Full-Stack AI Engineer
Altibbi
Posted on: Jan 12, 2026
Job Title: Full-Stack AI Engineer
Location: Amman, Jordan (On-site)
Experience: 1–2+ Years in Production Environments
Role Overview
We are seeking a highly skilled Full-Stack AI Engineer to join our team. You will be responsible
for the end-to-end lifecycle of AI products, from designing sophisticated RAG pipelines and
fine-tuning LLMs to deploying scalable models on bare-metal and cloud infrastructure.
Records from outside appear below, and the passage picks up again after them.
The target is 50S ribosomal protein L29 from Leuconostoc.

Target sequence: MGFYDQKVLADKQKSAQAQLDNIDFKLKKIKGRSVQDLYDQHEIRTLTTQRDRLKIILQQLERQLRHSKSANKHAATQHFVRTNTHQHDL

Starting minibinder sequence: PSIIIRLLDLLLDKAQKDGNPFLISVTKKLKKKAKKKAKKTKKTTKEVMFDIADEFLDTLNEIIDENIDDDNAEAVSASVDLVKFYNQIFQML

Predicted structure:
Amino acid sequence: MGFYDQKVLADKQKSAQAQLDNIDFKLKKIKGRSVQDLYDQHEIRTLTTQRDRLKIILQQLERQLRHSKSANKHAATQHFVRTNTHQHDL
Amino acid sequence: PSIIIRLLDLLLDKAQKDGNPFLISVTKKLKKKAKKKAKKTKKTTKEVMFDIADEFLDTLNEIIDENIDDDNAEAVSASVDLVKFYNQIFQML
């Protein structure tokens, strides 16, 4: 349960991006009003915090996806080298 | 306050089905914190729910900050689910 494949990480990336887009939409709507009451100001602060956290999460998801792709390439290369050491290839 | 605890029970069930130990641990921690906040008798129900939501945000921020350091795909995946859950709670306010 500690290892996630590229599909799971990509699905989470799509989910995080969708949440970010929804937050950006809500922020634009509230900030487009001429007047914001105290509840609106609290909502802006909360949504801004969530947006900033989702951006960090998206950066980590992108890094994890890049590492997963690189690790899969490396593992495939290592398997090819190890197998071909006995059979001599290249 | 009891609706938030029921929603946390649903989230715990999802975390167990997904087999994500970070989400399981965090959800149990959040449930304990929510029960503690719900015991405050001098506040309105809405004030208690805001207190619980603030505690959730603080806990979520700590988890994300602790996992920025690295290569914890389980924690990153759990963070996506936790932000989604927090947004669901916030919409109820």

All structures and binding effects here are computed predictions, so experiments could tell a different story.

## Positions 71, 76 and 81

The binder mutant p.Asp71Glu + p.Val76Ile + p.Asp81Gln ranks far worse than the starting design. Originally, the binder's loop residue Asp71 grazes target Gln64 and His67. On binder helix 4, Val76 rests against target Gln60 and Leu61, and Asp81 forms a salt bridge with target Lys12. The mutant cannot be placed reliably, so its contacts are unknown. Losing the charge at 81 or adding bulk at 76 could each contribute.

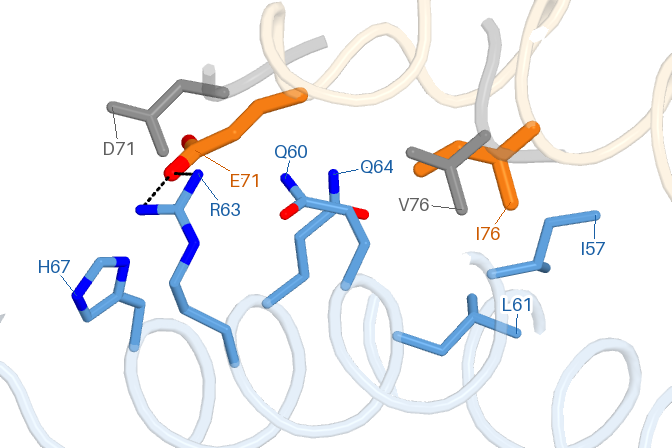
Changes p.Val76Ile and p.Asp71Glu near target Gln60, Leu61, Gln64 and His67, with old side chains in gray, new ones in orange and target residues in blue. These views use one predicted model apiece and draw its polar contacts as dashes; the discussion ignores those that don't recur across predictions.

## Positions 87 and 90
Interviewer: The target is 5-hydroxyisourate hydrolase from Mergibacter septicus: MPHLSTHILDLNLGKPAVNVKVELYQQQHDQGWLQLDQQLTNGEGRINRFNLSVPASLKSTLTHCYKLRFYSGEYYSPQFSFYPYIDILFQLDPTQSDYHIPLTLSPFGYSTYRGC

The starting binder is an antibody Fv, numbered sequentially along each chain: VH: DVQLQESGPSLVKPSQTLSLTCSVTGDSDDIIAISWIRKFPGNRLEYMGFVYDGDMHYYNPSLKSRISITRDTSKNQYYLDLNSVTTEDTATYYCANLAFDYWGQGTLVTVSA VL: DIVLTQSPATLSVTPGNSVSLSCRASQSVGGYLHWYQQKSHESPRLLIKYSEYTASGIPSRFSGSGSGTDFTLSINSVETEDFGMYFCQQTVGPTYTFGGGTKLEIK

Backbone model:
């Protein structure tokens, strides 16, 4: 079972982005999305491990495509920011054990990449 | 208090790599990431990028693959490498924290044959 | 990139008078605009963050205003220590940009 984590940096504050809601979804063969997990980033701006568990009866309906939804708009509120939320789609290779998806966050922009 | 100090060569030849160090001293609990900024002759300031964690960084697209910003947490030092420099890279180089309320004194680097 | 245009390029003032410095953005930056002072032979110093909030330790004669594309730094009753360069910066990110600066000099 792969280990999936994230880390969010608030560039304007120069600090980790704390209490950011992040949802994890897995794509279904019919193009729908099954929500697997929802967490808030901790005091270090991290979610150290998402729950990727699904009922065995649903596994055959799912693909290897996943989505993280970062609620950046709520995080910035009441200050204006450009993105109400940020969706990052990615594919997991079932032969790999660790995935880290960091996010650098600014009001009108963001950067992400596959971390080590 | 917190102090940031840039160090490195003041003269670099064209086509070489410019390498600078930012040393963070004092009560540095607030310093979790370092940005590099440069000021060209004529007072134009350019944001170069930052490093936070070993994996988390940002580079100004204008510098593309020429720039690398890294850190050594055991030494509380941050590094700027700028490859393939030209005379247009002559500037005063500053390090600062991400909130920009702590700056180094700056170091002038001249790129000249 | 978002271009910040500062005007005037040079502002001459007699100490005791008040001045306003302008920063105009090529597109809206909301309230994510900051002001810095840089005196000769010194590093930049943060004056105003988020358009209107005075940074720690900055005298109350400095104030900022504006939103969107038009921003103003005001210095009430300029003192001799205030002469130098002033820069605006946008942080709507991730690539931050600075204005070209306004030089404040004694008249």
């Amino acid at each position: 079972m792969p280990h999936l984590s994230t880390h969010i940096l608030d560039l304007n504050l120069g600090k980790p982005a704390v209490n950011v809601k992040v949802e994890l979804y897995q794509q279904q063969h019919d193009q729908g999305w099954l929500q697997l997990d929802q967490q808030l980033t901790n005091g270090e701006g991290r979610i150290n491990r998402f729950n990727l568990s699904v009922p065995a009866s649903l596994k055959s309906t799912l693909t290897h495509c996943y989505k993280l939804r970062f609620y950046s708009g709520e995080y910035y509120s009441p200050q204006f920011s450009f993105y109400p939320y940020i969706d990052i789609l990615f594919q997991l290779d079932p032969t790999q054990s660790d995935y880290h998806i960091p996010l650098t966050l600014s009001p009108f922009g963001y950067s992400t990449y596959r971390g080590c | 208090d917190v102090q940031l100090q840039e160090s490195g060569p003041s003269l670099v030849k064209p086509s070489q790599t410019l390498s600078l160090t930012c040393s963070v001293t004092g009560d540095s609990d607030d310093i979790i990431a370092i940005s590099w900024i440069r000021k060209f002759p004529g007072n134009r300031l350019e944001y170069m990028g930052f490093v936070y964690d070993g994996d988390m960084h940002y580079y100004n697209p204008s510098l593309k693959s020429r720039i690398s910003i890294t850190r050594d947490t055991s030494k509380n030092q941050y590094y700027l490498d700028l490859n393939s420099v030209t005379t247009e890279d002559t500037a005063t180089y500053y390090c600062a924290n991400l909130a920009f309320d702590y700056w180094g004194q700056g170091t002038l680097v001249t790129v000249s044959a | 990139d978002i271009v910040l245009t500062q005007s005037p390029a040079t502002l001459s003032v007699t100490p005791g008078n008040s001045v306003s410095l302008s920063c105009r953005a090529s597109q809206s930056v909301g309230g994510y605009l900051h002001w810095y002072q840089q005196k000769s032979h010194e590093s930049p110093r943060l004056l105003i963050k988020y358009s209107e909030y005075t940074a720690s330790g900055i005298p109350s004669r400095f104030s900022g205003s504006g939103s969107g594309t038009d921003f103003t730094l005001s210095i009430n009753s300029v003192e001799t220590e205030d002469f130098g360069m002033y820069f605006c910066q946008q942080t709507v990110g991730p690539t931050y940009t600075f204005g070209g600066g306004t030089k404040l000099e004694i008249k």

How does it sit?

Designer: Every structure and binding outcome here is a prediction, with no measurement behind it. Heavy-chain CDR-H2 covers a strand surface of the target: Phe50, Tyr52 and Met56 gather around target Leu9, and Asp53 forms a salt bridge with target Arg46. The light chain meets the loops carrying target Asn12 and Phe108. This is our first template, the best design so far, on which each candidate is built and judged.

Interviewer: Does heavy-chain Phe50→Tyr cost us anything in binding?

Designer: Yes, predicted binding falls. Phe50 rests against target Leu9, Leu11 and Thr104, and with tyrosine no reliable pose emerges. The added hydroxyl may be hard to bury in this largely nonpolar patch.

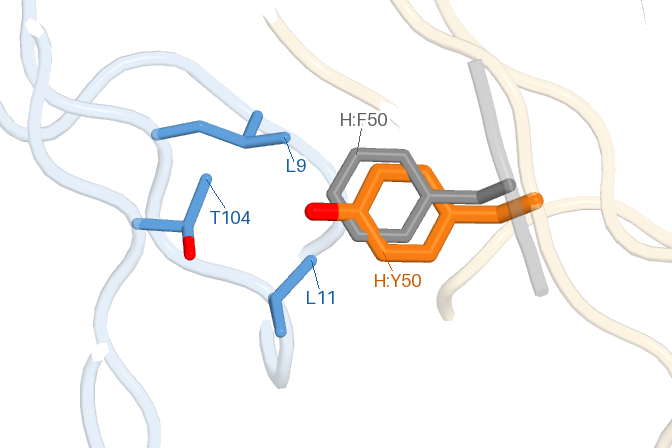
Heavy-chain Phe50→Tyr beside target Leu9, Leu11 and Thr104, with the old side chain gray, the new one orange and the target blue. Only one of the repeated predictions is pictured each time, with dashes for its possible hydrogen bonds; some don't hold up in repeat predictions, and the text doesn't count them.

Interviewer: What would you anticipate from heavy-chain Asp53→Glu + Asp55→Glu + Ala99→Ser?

The ideal candidate thrives at the intersection of software engineering and cutting-edge AI.
Key Responsibilities
● AI Development: Design, implement, and optimize RAG and CAG systems.
● Model Optimization: Perform fine-tuning and quantization of LLMs to balance performance and resource efficiency.
● Agentic Frameworks: Build autonomous workflows using agentic AI frameworks (e.g., LangGraph, AutoGPT, or CrewAI).
● Production Deployment: Deploy and maintain AI models in production environments, with a focus on high availability and low latency.
● Backend & Infrastructure: Develop robust APIs in Python and manage containerized environments using Docker.
● Database Management: Architect and query diverse data systems including SQL, NoSQL (MongoDB), and Graph databases.
Technical Requirements
● Core Languages: Mastery of Python and a strong command of Linux environments.
● AI/ML Expertise: Hands-on experience with LLM integration, prompt engineering, and vector databases.
● DevOps & Tooling: Proficient in Docker and version control systems (Git).
● Environment Experience: At least 1–2 years of experience deploying models in production, preferably with bare-metal server management.
● Data Systems: Excellent command of SQL; Experience with NoSQL databases (e.g., MongoDB), and Graph databases.
Preferred & Bonus Skills
● Experience with Apache Kafka for real-time data streaming.
● Knowledge of Graph-based RAG architectures.
Soft Skills
● Analytical Thinking: Ability to decompose complex problems into manageable technical tasks.
● Problem-Solving: A proactive mindset for debugging production issues and optimizing model bottlenecks.
● Communication: Fluent in technical English and capable of documenting complex workflows.